Он оставался все время бесстрастным и спокойным с примесью какого-то особенного чувства достоинства. Этот человек, не умевший жить хорошо, хотел достойно умереть.
Только одно, по-видимому, поначалу стесняло его — это чрезвычайная вежливость и обходительность капитана. Но мало-помалу он освоился и сам стал держать себя как человек светский, умеющий свободно владеть собой там, где все обусловлено строжайшим этикетом и где на все есть определенные правила поведения. Казалось, он чувствовал себя равным с судьями.

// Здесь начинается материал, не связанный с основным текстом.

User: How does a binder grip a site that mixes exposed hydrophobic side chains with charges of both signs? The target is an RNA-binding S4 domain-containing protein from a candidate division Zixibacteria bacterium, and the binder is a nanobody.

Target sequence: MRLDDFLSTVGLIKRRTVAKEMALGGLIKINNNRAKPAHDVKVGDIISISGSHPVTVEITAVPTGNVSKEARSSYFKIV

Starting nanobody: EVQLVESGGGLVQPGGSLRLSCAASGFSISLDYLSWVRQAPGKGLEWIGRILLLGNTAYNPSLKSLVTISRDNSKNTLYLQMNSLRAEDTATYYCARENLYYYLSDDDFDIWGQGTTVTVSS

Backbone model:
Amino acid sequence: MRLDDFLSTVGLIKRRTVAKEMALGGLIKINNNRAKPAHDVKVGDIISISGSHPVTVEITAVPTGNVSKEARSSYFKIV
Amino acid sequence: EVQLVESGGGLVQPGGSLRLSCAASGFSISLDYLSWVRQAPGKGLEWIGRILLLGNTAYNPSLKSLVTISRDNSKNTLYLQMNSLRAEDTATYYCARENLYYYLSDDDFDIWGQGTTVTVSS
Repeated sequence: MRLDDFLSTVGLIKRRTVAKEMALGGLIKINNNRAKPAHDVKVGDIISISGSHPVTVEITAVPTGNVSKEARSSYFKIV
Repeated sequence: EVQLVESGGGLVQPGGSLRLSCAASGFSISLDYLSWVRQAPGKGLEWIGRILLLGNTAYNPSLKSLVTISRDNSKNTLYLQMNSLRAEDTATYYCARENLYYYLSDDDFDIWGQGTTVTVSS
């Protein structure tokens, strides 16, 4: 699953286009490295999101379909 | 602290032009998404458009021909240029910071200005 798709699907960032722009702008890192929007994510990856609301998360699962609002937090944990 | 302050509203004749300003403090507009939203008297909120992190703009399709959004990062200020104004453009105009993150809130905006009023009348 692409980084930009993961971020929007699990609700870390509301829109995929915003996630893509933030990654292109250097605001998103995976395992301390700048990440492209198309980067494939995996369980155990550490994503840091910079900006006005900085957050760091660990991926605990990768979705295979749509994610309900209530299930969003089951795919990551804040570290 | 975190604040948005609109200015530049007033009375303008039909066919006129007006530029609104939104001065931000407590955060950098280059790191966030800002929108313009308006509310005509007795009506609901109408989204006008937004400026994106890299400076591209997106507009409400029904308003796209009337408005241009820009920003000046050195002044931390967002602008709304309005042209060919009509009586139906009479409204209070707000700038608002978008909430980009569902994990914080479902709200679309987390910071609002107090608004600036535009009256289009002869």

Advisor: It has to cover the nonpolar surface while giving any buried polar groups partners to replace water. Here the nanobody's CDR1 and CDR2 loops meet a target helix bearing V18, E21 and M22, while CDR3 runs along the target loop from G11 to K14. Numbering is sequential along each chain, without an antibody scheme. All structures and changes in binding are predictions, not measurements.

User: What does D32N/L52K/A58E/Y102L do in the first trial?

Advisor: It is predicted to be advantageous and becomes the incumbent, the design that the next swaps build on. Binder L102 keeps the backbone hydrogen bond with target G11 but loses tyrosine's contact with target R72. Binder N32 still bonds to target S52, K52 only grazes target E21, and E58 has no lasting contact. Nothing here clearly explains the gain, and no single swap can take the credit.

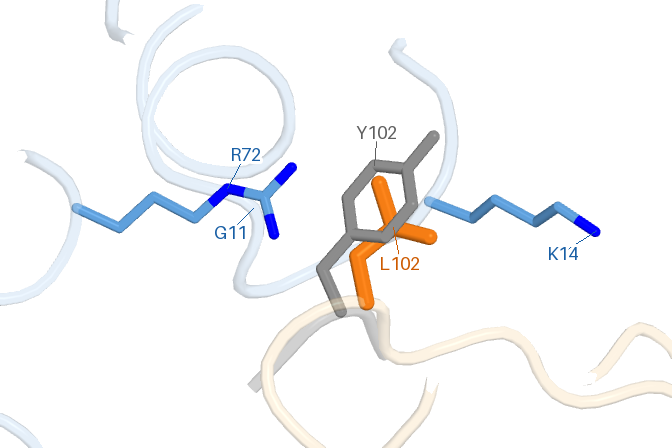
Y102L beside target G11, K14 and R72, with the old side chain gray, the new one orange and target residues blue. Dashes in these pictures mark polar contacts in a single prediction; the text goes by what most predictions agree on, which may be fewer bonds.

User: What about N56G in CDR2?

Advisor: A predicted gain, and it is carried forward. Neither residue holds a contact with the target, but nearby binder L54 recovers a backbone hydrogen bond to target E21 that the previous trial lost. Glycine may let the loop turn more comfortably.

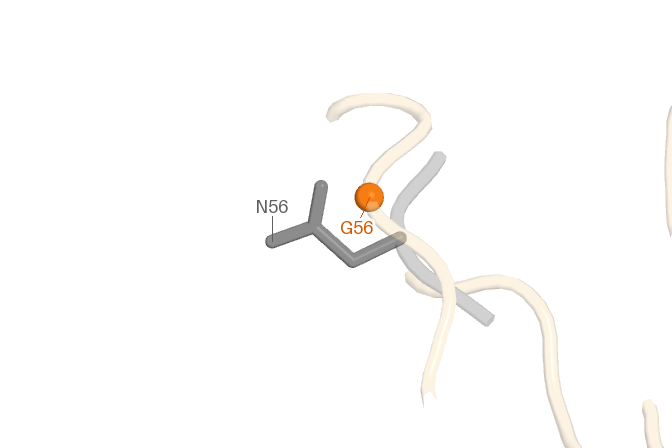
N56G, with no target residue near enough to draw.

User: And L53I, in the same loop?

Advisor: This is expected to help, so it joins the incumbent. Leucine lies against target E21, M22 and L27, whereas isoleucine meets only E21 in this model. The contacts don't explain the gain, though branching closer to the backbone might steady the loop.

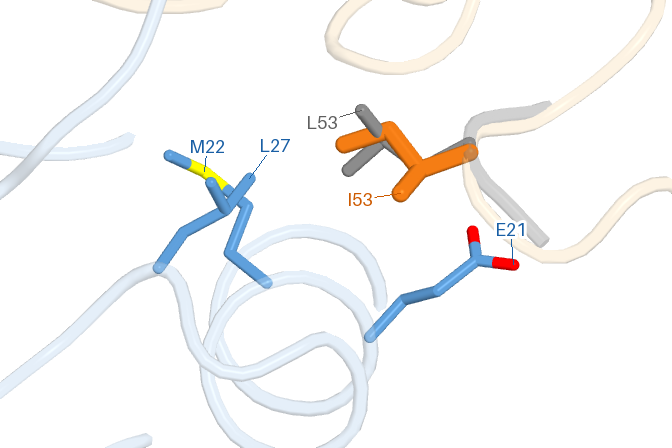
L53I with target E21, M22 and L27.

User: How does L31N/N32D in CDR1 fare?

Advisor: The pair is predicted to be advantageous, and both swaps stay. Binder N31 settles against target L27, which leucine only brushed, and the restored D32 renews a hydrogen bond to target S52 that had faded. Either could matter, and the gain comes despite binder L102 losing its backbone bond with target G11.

Это не ускользнуло от наблюдательности барона де Вальпре и его штаба. Все поняли и почувствовали, что этот человек в грубой матросской фуфайке и штанах был из привилегированных, и хотя опустился на дно, тем не менее окончательно еще не огрубел. С ним нельзя было обращаться как с заурядным преступником. И как знать, быть может, затронув известные струны, обратившись к известным чувствам его души, можно было добиться от него некоторых признаний и разоблачений?!
Правда, задача эта оказалась нелегкой.
Обычный преступник, прельстившись заманчивой надеждой, что пощадят его жизнь, мог бы, пожалуй, выдать тайны ассоциации, уничтожение которой сделалось теперь целью жизни командира «Молнии». Но спасенный, казалось, наоборот, искал смерти; с ним следовало обращаться гораздо дипломатичнее.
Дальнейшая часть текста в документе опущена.